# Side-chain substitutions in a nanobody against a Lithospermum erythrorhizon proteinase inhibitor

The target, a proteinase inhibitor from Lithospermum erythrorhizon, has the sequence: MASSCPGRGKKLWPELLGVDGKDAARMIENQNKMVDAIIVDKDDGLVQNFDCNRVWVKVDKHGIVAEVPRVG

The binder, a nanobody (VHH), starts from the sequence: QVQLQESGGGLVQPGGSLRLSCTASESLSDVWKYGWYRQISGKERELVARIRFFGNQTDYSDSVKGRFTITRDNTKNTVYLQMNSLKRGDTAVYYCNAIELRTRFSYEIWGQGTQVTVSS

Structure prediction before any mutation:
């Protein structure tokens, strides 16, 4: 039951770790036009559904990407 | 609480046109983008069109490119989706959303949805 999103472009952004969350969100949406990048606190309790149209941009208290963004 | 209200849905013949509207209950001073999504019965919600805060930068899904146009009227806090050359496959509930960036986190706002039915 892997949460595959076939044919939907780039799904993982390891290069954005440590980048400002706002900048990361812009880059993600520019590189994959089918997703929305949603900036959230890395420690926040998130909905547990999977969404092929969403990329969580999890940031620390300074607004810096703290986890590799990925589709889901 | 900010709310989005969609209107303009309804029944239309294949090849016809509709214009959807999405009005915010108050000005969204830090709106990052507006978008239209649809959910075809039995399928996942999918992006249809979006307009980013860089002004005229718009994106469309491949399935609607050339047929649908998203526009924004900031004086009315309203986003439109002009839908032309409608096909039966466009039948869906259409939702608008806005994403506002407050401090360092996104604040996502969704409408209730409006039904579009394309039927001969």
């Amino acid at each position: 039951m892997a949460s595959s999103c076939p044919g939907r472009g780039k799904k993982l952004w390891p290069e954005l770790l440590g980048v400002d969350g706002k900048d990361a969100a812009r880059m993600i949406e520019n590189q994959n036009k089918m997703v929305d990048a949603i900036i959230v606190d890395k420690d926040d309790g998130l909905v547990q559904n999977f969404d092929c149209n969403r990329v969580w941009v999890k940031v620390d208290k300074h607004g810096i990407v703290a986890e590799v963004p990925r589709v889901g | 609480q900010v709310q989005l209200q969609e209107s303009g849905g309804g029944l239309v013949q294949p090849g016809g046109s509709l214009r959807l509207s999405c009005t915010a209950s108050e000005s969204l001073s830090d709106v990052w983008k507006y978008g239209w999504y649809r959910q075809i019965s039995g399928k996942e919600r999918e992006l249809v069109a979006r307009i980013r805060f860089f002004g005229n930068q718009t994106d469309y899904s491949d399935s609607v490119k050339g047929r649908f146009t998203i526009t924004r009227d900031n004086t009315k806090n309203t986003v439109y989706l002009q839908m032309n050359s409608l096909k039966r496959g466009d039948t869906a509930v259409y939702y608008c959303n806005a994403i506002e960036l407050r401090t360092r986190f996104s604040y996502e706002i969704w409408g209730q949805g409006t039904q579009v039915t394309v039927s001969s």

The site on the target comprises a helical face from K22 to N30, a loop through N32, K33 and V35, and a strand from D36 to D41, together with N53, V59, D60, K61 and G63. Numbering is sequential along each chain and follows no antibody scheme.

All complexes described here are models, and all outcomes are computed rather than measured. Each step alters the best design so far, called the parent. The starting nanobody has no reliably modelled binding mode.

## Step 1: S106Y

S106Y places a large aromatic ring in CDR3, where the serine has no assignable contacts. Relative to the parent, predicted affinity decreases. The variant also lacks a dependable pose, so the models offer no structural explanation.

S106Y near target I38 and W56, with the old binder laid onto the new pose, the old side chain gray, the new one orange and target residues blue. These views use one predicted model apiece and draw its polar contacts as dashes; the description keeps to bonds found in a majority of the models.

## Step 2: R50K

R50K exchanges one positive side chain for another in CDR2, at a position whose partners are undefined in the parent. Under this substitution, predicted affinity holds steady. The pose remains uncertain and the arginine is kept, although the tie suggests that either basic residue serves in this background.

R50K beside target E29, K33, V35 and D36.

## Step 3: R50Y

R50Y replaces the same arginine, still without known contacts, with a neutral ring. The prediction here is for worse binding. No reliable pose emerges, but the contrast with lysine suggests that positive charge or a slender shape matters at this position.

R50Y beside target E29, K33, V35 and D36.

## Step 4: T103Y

▶ _Directions_
Exactly as they appear, please write out the lines from the opening of the listing above down to the line containing "The target, a", with both end lines included.

▶ _Solution to the problem_
# Side-chain substitutions in a nanobody against a Lithospermum erythrorhizon proteinase inhibitor

The target, a proteinase inhibitor from Lithospermum erythrorhizon, has the sequence: MASSCPGRGKKLWPELLGVDGKDAARMIENQNKMVDAIIVDKDDGLVQNFDCNRVWVKVDKHGIVAEVPRVG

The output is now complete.